PROBLEM TO SOLVE: With pictures excluded, copy word for word the lines in the data below from the line containing "Step 1 combined" through the line containing "The predicted pose".

Items from a dataset:
=== Section Start ===
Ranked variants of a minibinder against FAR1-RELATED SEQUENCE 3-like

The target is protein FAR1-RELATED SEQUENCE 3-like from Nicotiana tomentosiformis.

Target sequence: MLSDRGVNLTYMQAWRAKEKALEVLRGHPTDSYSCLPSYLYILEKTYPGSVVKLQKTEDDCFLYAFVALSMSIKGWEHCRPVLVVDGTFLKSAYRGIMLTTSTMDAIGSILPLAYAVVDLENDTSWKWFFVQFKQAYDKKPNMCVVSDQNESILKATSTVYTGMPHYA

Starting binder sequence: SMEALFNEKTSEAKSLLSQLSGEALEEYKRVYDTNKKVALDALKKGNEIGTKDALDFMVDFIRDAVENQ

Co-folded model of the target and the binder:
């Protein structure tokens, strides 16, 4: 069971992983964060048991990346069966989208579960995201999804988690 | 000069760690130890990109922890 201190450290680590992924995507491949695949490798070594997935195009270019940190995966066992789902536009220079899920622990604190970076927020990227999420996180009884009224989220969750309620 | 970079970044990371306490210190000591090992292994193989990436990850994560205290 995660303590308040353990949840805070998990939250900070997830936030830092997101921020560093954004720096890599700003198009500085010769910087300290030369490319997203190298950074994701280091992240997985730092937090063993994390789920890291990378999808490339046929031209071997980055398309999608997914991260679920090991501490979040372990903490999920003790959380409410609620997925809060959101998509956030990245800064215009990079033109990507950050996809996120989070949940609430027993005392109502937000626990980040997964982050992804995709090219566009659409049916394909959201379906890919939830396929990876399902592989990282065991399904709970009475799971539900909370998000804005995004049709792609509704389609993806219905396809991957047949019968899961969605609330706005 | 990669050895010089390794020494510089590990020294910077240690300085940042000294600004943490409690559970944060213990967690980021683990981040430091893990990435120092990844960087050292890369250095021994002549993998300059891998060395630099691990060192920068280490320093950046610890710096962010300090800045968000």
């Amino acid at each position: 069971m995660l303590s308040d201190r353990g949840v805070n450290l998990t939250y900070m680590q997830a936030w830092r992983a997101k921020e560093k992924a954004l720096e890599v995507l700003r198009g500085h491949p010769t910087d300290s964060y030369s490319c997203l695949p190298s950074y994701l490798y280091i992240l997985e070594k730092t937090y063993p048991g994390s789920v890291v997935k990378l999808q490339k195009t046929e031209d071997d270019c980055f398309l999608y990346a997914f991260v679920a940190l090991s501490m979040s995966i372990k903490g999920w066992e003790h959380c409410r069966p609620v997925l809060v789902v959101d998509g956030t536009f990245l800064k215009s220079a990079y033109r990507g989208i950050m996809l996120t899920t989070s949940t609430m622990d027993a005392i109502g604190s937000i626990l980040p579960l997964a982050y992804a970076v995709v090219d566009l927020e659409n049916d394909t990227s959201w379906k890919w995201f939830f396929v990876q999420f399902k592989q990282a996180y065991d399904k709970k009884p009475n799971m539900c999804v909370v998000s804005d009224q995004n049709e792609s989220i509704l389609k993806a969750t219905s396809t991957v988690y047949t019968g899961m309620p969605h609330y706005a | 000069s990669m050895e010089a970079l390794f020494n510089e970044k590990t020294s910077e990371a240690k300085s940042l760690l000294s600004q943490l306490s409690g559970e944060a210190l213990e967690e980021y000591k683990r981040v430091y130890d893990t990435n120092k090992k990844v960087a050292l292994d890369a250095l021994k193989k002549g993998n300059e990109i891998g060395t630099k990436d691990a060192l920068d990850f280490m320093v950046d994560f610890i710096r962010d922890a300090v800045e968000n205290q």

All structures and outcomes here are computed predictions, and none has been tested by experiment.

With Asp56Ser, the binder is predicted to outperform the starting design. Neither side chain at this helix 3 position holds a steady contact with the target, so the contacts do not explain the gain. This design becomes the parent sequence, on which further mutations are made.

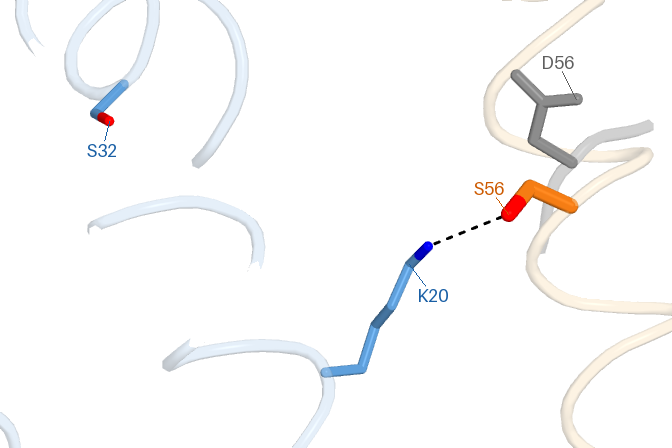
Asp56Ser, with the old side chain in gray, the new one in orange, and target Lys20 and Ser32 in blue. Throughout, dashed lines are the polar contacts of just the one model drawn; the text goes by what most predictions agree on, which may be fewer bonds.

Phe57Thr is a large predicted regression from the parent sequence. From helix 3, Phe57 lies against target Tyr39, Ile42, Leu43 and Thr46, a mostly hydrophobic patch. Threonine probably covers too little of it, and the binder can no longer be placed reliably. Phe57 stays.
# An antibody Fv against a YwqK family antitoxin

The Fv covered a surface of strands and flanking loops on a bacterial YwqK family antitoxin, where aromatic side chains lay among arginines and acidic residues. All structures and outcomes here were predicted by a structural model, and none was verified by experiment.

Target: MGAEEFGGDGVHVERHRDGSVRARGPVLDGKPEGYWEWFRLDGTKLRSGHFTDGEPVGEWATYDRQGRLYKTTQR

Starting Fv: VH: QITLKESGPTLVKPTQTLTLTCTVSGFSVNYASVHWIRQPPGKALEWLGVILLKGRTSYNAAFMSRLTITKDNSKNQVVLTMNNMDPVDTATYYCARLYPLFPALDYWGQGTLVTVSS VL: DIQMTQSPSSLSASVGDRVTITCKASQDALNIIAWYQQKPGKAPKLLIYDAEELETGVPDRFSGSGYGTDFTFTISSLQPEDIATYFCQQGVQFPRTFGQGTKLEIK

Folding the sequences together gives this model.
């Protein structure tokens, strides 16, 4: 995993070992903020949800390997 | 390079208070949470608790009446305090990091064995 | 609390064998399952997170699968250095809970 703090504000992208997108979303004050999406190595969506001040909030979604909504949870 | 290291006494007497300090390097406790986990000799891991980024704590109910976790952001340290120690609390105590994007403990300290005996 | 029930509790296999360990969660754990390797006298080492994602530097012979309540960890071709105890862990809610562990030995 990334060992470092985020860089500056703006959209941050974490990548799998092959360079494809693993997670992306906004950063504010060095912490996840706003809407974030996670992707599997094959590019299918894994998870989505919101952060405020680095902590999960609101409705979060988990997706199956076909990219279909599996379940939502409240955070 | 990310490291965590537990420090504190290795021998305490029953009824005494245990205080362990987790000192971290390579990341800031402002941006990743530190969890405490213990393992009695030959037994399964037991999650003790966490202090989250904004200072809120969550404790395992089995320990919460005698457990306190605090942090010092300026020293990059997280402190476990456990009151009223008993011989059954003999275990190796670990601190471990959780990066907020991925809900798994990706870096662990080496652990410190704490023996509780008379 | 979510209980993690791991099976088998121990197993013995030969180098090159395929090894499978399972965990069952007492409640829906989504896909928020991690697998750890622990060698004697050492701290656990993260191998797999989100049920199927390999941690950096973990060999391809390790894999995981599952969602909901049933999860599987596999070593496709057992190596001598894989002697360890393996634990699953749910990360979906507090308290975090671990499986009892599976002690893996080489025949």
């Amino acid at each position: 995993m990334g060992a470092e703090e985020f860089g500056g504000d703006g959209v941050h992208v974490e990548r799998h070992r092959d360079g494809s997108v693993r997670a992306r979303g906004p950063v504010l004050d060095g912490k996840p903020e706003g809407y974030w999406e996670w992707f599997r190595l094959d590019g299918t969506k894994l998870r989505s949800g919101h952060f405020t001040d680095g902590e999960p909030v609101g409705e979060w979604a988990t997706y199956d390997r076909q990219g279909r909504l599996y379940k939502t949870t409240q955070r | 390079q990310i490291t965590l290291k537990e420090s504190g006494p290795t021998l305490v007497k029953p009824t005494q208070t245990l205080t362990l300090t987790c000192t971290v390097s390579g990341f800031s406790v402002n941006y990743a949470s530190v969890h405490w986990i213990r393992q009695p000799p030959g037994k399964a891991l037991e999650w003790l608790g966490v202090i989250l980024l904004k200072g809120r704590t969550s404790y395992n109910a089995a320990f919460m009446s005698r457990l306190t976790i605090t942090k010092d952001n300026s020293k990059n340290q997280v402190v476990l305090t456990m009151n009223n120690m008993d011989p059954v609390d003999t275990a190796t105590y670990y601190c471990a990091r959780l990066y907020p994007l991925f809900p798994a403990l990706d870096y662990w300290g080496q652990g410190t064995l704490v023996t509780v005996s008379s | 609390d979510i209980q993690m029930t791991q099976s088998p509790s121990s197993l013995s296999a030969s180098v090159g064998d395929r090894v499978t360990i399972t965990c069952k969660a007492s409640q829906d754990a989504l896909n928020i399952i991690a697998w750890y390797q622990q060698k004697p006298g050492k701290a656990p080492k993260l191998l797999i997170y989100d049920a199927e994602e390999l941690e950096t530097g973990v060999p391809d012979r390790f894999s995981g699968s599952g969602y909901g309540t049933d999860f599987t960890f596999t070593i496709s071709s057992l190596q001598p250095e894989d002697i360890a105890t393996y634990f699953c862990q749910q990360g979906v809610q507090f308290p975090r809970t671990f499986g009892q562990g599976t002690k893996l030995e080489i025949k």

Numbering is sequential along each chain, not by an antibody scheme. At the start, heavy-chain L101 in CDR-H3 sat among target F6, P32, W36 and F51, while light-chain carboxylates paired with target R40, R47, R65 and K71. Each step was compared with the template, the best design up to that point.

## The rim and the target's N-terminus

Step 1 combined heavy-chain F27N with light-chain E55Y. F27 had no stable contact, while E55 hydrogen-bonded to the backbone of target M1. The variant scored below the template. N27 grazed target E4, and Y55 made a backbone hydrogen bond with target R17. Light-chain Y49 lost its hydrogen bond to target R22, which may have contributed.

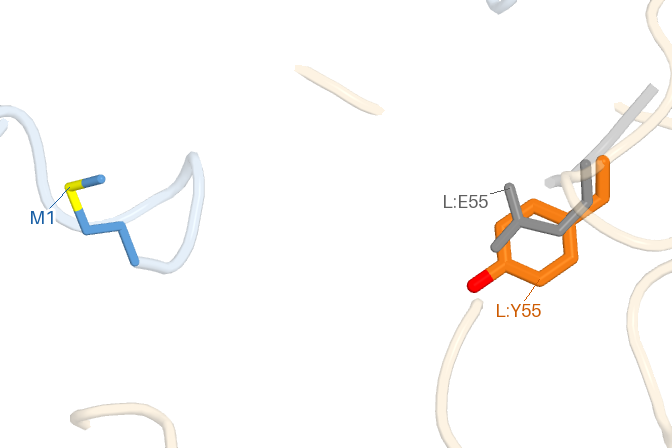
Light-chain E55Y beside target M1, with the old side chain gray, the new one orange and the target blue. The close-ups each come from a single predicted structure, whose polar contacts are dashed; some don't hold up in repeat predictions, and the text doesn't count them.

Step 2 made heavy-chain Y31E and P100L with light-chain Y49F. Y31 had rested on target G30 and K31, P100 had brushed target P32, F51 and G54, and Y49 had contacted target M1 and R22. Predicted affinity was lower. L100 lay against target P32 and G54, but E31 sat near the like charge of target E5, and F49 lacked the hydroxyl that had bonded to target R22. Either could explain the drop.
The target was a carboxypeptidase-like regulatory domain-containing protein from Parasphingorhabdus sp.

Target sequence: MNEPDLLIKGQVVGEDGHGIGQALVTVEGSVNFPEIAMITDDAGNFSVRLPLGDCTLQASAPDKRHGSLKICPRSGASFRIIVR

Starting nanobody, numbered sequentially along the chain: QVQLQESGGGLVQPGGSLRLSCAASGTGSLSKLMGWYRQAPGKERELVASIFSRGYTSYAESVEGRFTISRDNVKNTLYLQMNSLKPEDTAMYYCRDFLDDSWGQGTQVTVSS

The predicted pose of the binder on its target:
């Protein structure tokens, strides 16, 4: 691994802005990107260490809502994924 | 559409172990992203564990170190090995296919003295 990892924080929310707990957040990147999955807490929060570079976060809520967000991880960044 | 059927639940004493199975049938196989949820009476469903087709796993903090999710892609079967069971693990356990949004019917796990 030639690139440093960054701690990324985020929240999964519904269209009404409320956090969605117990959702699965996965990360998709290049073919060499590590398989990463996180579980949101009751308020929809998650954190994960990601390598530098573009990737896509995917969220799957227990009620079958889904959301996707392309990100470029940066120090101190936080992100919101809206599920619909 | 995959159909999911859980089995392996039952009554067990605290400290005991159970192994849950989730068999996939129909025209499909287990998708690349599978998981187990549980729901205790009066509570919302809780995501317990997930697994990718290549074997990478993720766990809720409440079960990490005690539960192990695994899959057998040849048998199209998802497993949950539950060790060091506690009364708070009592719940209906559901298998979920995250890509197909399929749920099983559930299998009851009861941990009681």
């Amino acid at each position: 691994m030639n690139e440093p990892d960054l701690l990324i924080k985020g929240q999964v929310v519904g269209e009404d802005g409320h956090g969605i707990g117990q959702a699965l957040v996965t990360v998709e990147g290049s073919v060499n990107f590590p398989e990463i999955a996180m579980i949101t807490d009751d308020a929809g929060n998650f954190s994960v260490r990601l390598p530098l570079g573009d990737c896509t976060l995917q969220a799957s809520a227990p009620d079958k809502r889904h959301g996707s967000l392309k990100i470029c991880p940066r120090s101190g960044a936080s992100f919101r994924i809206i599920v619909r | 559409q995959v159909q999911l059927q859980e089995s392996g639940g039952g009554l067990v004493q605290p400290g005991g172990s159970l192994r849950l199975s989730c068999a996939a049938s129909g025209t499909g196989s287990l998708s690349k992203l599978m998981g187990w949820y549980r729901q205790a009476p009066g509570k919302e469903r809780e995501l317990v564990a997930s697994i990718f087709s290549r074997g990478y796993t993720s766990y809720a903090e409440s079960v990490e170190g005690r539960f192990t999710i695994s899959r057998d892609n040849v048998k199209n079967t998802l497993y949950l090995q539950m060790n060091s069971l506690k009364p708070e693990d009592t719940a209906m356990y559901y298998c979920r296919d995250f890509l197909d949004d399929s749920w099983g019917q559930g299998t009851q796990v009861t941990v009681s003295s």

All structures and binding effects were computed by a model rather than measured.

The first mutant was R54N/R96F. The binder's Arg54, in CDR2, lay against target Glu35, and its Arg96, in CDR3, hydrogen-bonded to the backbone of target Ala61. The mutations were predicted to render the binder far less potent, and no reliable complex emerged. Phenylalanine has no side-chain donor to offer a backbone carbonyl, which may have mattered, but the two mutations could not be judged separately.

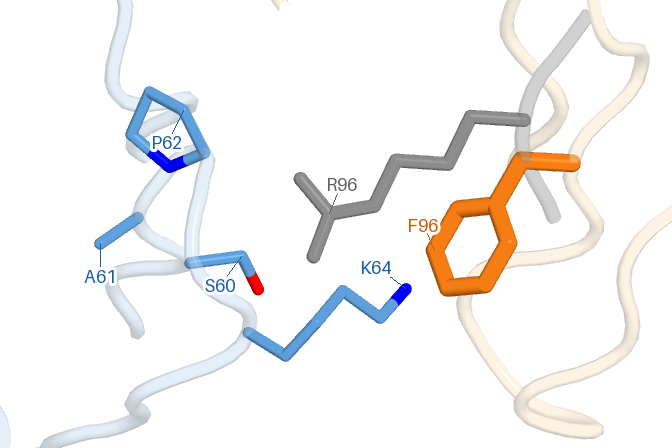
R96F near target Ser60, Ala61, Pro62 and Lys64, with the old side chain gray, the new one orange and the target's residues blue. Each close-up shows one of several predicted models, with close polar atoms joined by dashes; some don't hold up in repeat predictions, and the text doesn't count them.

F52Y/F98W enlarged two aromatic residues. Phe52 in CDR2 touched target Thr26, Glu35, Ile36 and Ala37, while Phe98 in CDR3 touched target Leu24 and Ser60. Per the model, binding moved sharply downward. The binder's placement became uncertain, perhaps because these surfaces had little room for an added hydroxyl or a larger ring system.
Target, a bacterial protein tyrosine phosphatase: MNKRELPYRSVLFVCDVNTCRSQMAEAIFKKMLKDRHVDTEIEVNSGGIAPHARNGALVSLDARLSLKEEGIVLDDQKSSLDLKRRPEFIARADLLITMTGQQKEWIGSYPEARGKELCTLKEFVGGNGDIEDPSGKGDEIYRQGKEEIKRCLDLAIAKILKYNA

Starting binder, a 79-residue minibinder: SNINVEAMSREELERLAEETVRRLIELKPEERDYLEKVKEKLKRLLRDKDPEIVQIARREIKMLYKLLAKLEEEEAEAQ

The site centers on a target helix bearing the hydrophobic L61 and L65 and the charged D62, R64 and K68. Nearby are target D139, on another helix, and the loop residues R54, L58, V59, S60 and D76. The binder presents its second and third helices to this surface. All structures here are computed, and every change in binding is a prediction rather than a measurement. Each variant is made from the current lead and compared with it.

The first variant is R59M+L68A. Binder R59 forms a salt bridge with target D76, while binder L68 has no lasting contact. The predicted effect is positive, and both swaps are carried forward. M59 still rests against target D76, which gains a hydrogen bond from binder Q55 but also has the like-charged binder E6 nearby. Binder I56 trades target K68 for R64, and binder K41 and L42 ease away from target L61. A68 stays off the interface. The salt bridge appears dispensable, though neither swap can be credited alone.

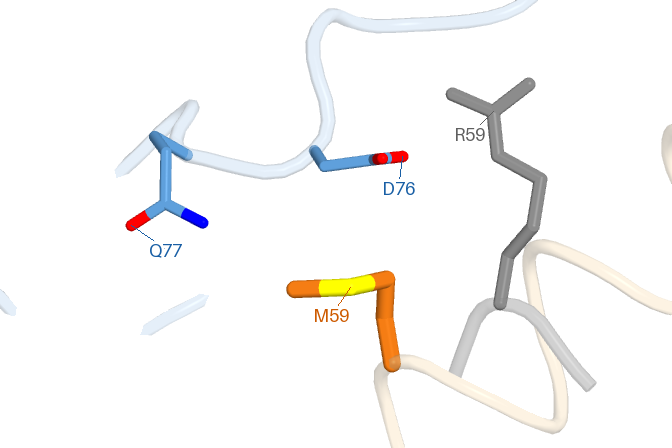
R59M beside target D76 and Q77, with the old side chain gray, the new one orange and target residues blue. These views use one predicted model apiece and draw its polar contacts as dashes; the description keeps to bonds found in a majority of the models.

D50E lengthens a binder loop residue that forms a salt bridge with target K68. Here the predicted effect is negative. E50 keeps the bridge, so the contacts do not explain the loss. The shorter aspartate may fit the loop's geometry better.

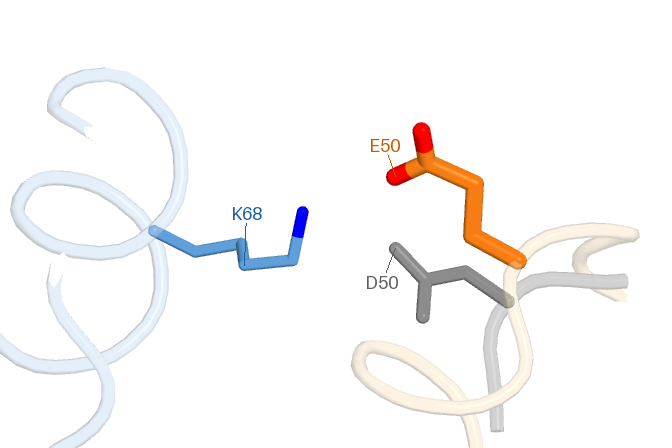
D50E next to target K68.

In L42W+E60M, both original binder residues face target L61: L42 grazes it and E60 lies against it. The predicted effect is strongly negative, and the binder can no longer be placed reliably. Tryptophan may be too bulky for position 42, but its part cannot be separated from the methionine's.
=== Section End ===
WRITTEN ANSWER:
Step 1 combined heavy-chain F27N with light-chain E55Y. F27 had no stable contact, while E55 hydrogen-bonded to the backbone of target M1. The variant scored below the template. N27 grazed target E4, and Y55 made a backbone hydrogen bond with target R17. Light-chain Y49 lost its hydrogen bond to target R22, which may have contributed.

Light-chain E55Y beside target M1, with the old side chain gray, the new one orange and the target blue. The close-ups each come from a single predicted structure, whose polar contacts are dashed; some don't hold up in repeat predictions, and the text doesn't count them.

Step 2 made heavy-chain Y31E and P100L with light-chain Y49F. Y31 had rested on target G30 and K31, P100 had brushed target P32, F51 and G54, and Y49 had contacted target M1 and R22. Predicted affinity was lower. L100 lay against target P32 and G54, but E31 sat near the like charge of target E5, and F49 lacked the hydroxyl that had bonded to target R22. Either could explain the drop.
The target was a carboxypeptidase-like regulatory domain-containing protein from Parasphingorhabdus sp.

Target sequence: MNEPDLLIKGQVVGEDGHGIGQALVTVEGSVNFPEIAMITDDAGNFSVRLPLGDCTLQASAPDKRHGSLKICPRSGASFRIIVR

Starting nanobody, numbered sequentially along the chain: QVQLQESGGGLVQPGGSLRLSCAASGTGSLSKLMGWYRQAPGKERELVASIFSRGYTSYAESVEGRFTISRDNVKNTLYLQMNSLKPEDTAMYYCRDFLDDSWGQGTQVTVSS

The predicted pose of the binder on its target:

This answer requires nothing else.